* **TASK GOAL**: Give again, word for word, each line below starting at the one that contains "Reply: The pair" and ending at the one that contains "This is the".
══ PROVIDED MATERIAL
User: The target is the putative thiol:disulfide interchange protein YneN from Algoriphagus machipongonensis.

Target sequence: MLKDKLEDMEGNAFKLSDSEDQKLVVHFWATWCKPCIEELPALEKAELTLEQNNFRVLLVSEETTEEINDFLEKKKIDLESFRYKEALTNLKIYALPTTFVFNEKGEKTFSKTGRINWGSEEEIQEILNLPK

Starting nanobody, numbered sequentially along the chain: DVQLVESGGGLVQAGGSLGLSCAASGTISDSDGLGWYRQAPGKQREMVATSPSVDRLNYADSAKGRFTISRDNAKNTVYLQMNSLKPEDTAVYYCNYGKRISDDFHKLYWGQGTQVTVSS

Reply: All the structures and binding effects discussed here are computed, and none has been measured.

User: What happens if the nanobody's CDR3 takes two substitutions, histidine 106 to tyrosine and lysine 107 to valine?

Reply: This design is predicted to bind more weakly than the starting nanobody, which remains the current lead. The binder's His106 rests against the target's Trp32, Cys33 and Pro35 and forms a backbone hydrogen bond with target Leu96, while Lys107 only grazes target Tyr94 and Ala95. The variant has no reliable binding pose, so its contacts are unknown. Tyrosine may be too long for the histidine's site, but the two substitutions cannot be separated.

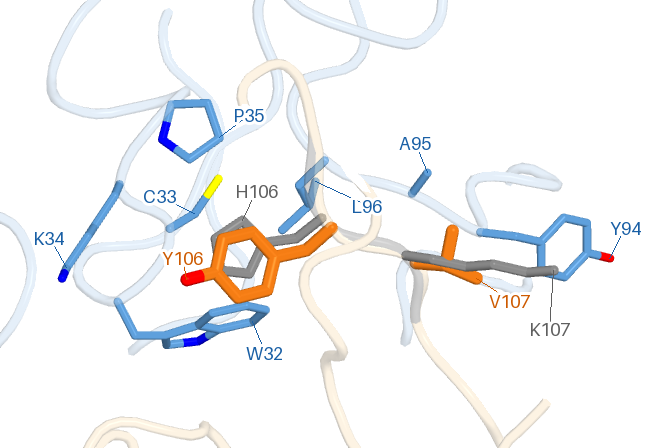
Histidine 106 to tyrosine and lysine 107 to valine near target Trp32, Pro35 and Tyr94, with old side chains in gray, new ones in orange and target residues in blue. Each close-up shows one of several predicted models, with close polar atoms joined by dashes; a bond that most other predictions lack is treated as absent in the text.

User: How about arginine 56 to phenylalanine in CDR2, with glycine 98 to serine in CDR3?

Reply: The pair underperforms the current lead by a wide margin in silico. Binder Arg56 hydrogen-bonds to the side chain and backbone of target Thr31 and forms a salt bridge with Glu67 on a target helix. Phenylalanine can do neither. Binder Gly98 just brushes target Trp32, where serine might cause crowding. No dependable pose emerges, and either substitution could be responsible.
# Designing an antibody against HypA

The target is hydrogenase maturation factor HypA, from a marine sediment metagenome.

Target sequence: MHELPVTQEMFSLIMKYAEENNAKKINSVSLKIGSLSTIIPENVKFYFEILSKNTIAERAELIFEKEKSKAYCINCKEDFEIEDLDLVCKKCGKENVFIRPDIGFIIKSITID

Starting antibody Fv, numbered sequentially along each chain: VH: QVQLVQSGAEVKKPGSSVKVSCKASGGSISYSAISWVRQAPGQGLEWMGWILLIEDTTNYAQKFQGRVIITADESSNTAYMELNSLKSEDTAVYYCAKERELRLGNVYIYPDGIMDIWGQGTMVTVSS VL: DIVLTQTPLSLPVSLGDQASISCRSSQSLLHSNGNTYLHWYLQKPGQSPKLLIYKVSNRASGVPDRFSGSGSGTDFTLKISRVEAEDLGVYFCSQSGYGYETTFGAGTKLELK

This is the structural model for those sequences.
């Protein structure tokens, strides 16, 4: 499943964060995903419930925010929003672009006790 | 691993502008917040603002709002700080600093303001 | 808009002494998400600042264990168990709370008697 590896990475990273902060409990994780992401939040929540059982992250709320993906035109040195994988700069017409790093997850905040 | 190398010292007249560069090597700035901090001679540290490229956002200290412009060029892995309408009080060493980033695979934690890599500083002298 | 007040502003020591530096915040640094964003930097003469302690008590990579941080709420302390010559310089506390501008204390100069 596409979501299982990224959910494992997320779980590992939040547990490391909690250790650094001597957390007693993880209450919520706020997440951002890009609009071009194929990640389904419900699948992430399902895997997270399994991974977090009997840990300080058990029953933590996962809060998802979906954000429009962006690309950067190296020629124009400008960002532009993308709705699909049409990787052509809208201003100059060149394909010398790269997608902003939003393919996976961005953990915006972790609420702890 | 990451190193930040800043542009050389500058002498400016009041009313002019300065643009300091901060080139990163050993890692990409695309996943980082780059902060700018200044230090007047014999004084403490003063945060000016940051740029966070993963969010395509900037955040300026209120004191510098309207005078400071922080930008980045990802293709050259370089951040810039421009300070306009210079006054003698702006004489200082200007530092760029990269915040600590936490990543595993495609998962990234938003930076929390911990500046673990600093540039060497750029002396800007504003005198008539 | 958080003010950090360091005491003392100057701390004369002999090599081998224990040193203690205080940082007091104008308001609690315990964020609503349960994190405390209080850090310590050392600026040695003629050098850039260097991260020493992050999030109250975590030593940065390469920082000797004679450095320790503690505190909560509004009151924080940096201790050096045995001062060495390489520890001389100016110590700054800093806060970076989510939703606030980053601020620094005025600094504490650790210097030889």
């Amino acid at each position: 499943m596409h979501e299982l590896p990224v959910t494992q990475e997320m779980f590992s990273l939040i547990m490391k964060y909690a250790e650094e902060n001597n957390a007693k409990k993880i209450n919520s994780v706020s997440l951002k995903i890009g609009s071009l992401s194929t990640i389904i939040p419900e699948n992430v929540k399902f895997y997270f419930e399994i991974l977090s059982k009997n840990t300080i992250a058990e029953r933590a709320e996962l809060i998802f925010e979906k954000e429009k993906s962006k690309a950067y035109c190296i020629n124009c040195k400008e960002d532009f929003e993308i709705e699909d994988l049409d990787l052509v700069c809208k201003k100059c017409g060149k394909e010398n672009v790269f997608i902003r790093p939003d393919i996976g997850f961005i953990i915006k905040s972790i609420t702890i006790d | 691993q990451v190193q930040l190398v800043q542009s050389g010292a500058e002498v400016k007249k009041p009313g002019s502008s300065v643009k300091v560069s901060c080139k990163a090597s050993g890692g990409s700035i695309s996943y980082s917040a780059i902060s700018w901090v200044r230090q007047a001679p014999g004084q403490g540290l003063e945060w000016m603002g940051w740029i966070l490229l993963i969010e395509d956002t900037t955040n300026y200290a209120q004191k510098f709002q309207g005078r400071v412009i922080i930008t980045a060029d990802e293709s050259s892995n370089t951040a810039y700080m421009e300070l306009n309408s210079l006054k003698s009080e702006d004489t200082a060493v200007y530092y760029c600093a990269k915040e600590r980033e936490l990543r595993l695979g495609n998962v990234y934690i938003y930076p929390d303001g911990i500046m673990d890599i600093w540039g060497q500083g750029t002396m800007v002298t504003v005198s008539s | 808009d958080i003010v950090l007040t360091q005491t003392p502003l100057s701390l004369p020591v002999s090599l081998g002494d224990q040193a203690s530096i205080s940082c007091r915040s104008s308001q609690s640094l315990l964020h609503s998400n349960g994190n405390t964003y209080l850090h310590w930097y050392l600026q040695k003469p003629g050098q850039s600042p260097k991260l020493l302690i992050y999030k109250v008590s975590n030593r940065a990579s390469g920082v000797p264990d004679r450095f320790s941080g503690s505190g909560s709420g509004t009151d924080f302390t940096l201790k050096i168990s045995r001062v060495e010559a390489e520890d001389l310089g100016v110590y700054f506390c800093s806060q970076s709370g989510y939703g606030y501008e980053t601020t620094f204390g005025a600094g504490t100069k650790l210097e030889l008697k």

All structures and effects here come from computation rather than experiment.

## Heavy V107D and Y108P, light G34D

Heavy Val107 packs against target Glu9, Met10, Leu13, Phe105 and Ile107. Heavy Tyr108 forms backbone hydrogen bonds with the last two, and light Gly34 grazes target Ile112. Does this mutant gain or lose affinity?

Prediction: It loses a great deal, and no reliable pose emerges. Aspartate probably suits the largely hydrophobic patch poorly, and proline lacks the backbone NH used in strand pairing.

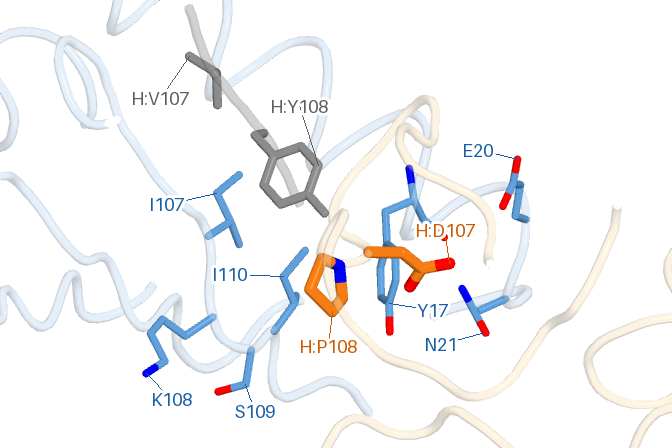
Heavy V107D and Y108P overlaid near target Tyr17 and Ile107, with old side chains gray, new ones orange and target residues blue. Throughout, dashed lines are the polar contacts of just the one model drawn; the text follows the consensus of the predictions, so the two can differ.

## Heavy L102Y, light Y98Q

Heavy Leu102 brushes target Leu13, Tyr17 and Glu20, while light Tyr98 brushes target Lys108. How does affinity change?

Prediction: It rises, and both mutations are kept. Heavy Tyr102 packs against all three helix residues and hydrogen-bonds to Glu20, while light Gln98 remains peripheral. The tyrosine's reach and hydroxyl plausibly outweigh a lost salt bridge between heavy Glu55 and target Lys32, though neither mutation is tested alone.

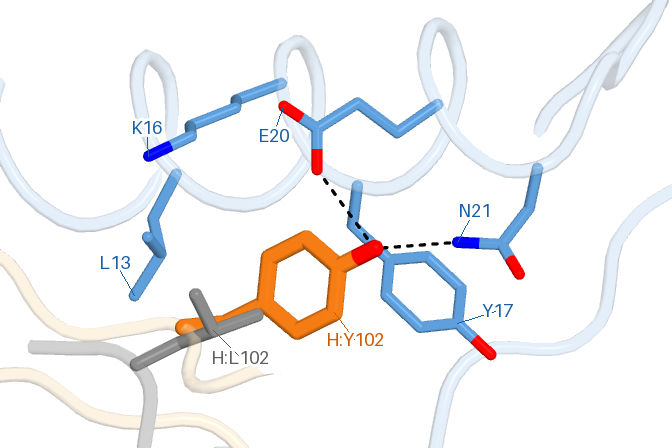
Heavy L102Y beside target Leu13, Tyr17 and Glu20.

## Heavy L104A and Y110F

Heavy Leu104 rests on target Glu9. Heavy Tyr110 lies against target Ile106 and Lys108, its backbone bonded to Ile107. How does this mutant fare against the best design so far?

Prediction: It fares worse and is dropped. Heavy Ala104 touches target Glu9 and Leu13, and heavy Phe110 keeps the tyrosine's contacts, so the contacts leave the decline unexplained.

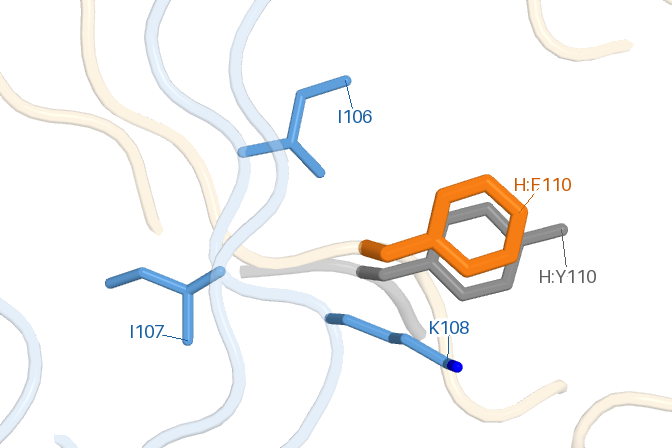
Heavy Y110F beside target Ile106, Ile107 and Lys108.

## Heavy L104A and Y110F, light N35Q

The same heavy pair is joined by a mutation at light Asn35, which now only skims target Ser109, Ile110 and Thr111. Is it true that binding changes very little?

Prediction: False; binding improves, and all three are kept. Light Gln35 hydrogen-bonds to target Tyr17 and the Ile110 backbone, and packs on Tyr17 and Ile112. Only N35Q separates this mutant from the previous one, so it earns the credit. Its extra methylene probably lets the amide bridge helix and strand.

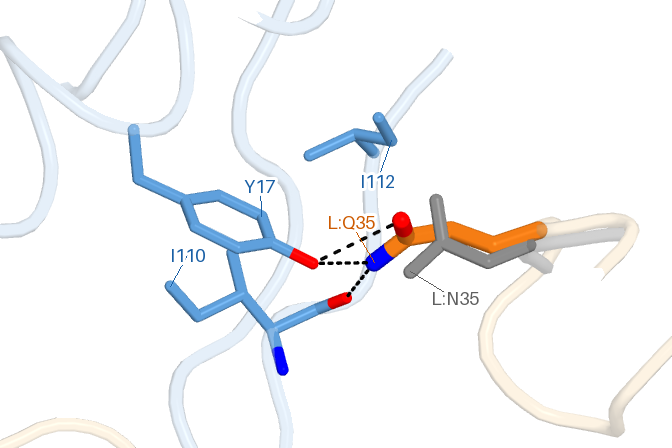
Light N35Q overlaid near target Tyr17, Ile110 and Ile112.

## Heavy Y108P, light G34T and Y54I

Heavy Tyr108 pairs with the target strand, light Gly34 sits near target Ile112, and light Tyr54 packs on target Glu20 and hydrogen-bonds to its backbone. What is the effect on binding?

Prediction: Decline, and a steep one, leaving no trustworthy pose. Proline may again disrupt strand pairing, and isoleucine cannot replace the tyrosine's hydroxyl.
════
* **OUTPUT BELOW**:
Reply: The pair underperforms the current lead by a wide margin in silico. Binder Arg56 hydrogen-bonds to the side chain and backbone of target Thr31 and forms a salt bridge with Glu67 on a target helix. Phenylalanine can do neither. Binder Gly98 just brushes target Trp32, where serine might cause crowding. No dependable pose emerges, and either substitution could be responsible.
# Designing an antibody against HypA

The target is hydrogenase maturation factor HypA, from a marine sediment metagenome.

Target sequence: MHELPVTQEMFSLIMKYAEENNAKKINSVSLKIGSLSTIIPENVKFYFEILSKNTIAERAELIFEKEKSKAYCINCKEDFEIEDLDLVCKKCGKENVFIRPDIGFIIKSITID

Starting antibody Fv, numbered sequentially along each chain: VH: QVQLVQSGAEVKKPGSSVKVSCKASGGSISYSAISWVRQAPGQGLEWMGWILLIEDTTNYAQKFQGRVIITADESSNTAYMELNSLKSEDTAVYYCAKERELRLGNVYIYPDGIMDIWGQGTMVTVSS VL: DIVLTQTPLSLPVSLGDQASISCRSSQSLLHSNGNTYLHWYLQKPGQSPKLLIYKVSNRASGVPDRFSGSGSGTDFTLKISRVEAEDLGVYFCSQSGYGYETTFGAGTKLELK

This is the structural model for those sequences.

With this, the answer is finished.